For the past 60 years or so, residents of Cheltenham's La Mott neighborhood, just across the city line from Philadelphia, have been tending to their plots within a 1.8-acre community garden. For the past three years though, the La Mott Community Garden has been the source of not only a harvest that feeds gardeners and Philly and Montgomery County food banks, but also growing frustration with Temple University. That's because Temple owns the land — having picked up the deed for these and about 12 more acres for $1 back in 1933 — and now wants to sell it, most likely for development.

Stephen McWilliams, a documentary filmmaker and Villanova University film professor, has spent his Saturdays for the past year filming the gardeners and following their attempts to win the property, alternately by donation, sale or conservation easement. The film, called Sacred Soil, is showing at the African American Museum of Philadelphia this Sunday at 2 p.m.

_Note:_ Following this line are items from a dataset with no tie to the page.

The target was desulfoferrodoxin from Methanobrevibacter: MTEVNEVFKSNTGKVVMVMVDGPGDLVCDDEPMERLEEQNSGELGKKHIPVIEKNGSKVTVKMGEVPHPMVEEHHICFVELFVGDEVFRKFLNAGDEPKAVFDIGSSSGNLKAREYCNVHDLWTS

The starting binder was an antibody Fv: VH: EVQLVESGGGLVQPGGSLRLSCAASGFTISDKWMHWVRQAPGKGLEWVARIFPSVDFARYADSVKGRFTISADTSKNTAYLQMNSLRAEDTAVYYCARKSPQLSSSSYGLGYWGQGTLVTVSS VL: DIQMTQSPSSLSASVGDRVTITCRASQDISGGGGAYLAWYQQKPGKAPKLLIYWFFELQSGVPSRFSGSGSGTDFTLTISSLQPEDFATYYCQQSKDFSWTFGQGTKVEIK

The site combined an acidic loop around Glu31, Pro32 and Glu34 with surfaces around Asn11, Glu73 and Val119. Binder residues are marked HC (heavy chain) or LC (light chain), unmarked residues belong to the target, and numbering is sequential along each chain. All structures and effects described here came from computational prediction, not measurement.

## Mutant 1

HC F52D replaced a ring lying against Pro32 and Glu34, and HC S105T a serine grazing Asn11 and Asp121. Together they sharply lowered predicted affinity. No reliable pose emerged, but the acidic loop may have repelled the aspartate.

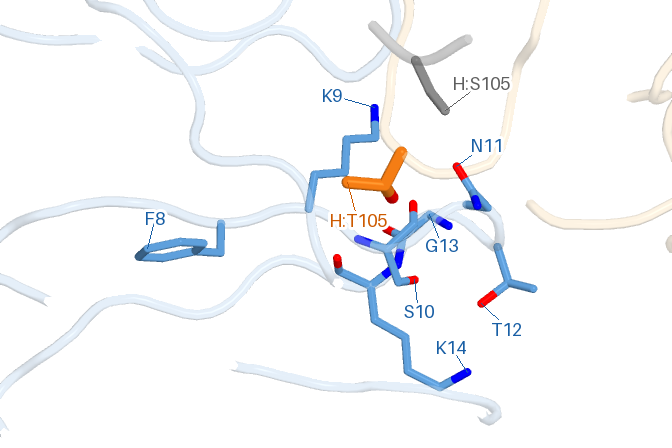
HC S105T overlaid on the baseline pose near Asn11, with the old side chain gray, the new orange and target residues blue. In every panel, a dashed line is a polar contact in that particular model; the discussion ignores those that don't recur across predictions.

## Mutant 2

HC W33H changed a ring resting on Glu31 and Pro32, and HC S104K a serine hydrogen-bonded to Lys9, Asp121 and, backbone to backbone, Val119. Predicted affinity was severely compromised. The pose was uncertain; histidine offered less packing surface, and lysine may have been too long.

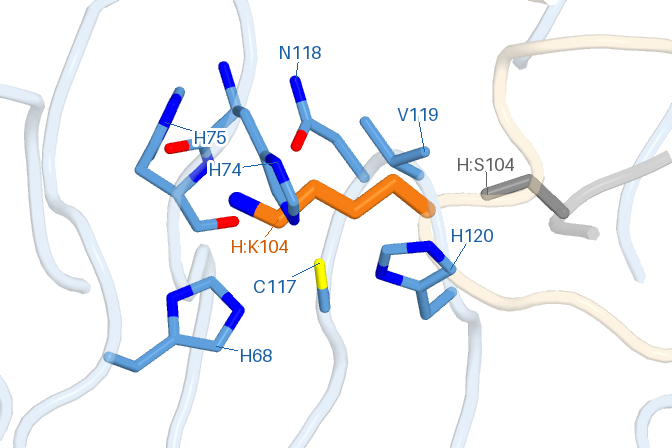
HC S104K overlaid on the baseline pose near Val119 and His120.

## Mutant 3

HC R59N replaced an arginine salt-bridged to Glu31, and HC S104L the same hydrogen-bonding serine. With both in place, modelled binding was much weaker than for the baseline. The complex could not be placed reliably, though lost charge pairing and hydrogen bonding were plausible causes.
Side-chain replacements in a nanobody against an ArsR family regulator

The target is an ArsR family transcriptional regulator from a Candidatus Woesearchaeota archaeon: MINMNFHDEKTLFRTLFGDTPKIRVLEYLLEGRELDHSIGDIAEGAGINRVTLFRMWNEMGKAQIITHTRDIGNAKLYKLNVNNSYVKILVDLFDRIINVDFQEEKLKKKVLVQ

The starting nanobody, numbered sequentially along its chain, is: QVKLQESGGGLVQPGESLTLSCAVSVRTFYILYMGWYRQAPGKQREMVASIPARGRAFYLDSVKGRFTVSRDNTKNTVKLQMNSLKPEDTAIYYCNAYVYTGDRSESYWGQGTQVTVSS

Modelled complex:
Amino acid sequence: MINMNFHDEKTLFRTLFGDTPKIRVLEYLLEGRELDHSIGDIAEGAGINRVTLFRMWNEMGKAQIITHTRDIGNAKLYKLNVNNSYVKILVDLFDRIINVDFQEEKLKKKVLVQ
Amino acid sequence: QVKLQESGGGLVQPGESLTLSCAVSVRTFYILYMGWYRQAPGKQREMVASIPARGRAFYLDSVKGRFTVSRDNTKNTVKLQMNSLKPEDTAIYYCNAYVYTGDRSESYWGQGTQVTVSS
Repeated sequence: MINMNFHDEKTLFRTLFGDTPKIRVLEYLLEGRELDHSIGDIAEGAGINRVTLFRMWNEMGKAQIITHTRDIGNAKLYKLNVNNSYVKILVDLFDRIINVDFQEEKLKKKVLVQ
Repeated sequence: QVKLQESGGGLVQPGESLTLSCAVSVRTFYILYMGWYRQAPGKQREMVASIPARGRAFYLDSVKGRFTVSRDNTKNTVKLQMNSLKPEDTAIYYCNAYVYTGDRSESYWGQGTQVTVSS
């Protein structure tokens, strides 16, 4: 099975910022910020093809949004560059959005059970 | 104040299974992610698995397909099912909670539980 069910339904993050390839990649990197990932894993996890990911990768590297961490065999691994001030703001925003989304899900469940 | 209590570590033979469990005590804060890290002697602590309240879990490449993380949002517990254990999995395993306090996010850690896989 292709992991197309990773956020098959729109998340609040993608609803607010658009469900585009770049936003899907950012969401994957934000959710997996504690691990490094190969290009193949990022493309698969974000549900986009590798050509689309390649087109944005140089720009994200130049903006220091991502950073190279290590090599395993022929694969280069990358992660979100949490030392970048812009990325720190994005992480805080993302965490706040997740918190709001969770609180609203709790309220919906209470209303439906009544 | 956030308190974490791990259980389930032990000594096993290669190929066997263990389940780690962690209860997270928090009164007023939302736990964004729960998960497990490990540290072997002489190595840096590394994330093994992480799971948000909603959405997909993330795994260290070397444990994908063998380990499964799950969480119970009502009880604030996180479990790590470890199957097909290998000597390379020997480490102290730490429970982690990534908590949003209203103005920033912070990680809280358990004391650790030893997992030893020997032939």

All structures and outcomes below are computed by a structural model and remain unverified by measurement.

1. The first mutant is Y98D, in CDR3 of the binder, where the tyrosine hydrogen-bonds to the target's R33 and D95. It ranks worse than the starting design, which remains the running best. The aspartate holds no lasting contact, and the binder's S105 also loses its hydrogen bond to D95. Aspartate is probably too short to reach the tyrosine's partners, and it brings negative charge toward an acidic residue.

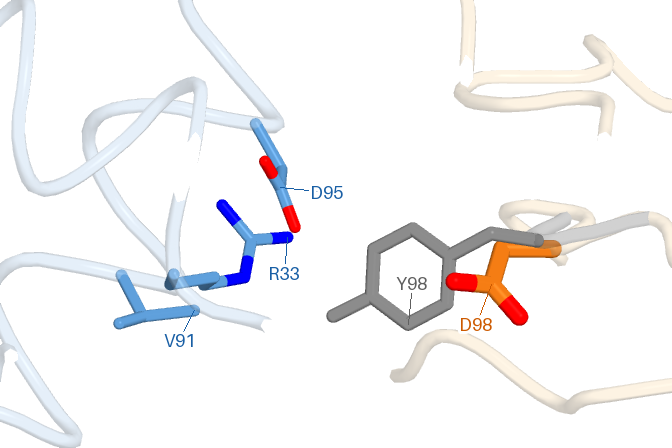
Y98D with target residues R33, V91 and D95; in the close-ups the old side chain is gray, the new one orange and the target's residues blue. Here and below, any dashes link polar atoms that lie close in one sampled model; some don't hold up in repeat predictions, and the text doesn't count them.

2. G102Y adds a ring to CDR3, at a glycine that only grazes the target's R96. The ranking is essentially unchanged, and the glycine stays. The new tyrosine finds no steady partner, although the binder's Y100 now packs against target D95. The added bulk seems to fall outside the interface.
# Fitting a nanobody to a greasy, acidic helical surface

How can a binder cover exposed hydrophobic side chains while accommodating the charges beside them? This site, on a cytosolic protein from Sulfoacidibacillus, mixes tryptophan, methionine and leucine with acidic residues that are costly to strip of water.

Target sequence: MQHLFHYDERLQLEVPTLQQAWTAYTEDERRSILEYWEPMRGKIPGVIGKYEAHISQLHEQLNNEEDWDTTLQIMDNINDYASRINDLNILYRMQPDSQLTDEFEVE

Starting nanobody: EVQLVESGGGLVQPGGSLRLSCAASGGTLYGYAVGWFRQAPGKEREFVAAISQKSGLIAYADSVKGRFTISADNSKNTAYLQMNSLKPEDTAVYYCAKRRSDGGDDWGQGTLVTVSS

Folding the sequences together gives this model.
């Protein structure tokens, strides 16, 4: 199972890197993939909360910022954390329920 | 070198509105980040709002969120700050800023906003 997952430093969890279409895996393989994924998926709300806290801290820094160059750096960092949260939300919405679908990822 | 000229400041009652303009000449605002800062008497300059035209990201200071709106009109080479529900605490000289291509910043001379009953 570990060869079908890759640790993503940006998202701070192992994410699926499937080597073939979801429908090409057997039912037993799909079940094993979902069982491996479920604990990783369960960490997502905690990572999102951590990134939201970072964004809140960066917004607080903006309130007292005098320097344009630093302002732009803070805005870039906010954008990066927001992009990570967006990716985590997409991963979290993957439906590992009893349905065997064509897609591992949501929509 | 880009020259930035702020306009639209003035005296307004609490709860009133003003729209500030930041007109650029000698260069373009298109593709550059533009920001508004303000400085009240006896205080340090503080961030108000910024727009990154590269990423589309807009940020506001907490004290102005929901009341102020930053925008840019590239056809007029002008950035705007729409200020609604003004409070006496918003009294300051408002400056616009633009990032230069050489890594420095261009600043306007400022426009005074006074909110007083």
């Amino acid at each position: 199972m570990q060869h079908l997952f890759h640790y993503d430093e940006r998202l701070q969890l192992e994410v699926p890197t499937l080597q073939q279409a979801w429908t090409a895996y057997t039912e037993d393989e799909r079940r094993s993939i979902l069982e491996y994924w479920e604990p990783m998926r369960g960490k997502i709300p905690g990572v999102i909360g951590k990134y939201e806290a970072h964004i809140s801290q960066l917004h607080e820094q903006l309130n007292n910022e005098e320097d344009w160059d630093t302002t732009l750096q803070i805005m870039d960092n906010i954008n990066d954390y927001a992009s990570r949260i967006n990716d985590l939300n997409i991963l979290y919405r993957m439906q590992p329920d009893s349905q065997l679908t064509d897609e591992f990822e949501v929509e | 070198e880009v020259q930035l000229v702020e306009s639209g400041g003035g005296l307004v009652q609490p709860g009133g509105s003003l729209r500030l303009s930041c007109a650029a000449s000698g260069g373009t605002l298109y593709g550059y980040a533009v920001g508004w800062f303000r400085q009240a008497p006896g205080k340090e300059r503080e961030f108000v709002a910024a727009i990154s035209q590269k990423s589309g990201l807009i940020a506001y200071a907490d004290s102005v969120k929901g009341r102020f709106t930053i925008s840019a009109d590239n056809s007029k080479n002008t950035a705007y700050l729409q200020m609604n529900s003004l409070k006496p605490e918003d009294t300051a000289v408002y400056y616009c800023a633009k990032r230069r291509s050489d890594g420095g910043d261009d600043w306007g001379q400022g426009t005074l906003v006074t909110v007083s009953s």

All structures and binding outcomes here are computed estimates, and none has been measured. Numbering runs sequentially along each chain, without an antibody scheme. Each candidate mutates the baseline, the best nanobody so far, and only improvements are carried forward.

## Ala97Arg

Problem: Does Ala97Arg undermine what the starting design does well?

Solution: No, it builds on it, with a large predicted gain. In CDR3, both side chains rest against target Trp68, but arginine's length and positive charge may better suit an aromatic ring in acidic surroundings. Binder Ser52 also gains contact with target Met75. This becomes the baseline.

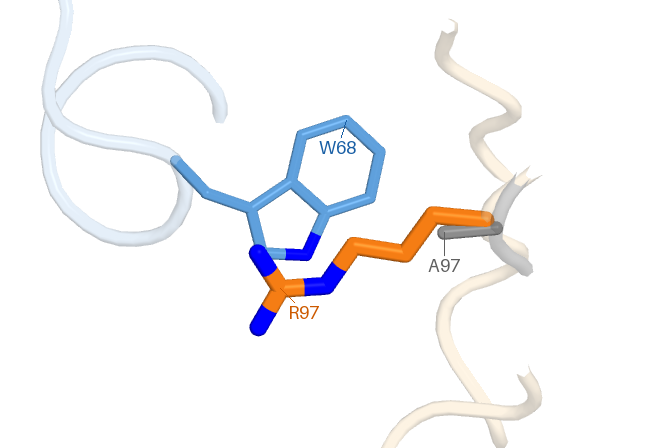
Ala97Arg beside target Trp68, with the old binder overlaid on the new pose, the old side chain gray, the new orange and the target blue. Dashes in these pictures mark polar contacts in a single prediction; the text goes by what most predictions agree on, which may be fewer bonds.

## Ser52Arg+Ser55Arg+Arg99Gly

McWilliams says the film is an advocacy effort. But more than that, it's the story of Diane Williams, gardener, president of La Mott Civic Association and determined activist. "The film is about one woman's quest to exercise her democratic rights to protest and save a historically significant piece of land." (Significant, he says, because the site once contained Fort William Penn, the first training ground for black soldiers in the area, and housed a stop on the underground railroad.) "It raises some issues that are always with us about development versus preservation and what's valuable. Temple is a big player in Philadelphia and they keep expanding and expanding. And it's a good thing they're reclaiming a lot of neighborhoods that are really undervalued and decayed. But this is a situation where they could give this away and they wouldn't miss it."

Williams has been working in the garden with the 65 other community members, mostly retirees, for the past six years. She's the type of person who can put a positive spin on anything -- even the unyielding denials by Temple University of the gardeners' requests. (She sees it as progress, because the gardeners have been able to move forward with a new idea following each rejection.) "We really do feel as though we'll get the garden; it's only a matter of time. It will take time though! I had no idea it would take three years."

Williams says the property where the garden lies could easily be separated from the larger plot, and that the land trust Neighborhood Gardens Association is willing to take on the lot. But Williams knows it won't come easily, and anyway, she and her fellow gardeners are used to adversity. "The most amazing thing about this entire garden effort is we have no running water. People bring the water from home, in jugs, they carry the water in here. When you look at how green it is in here, the life in here, it's just amazing."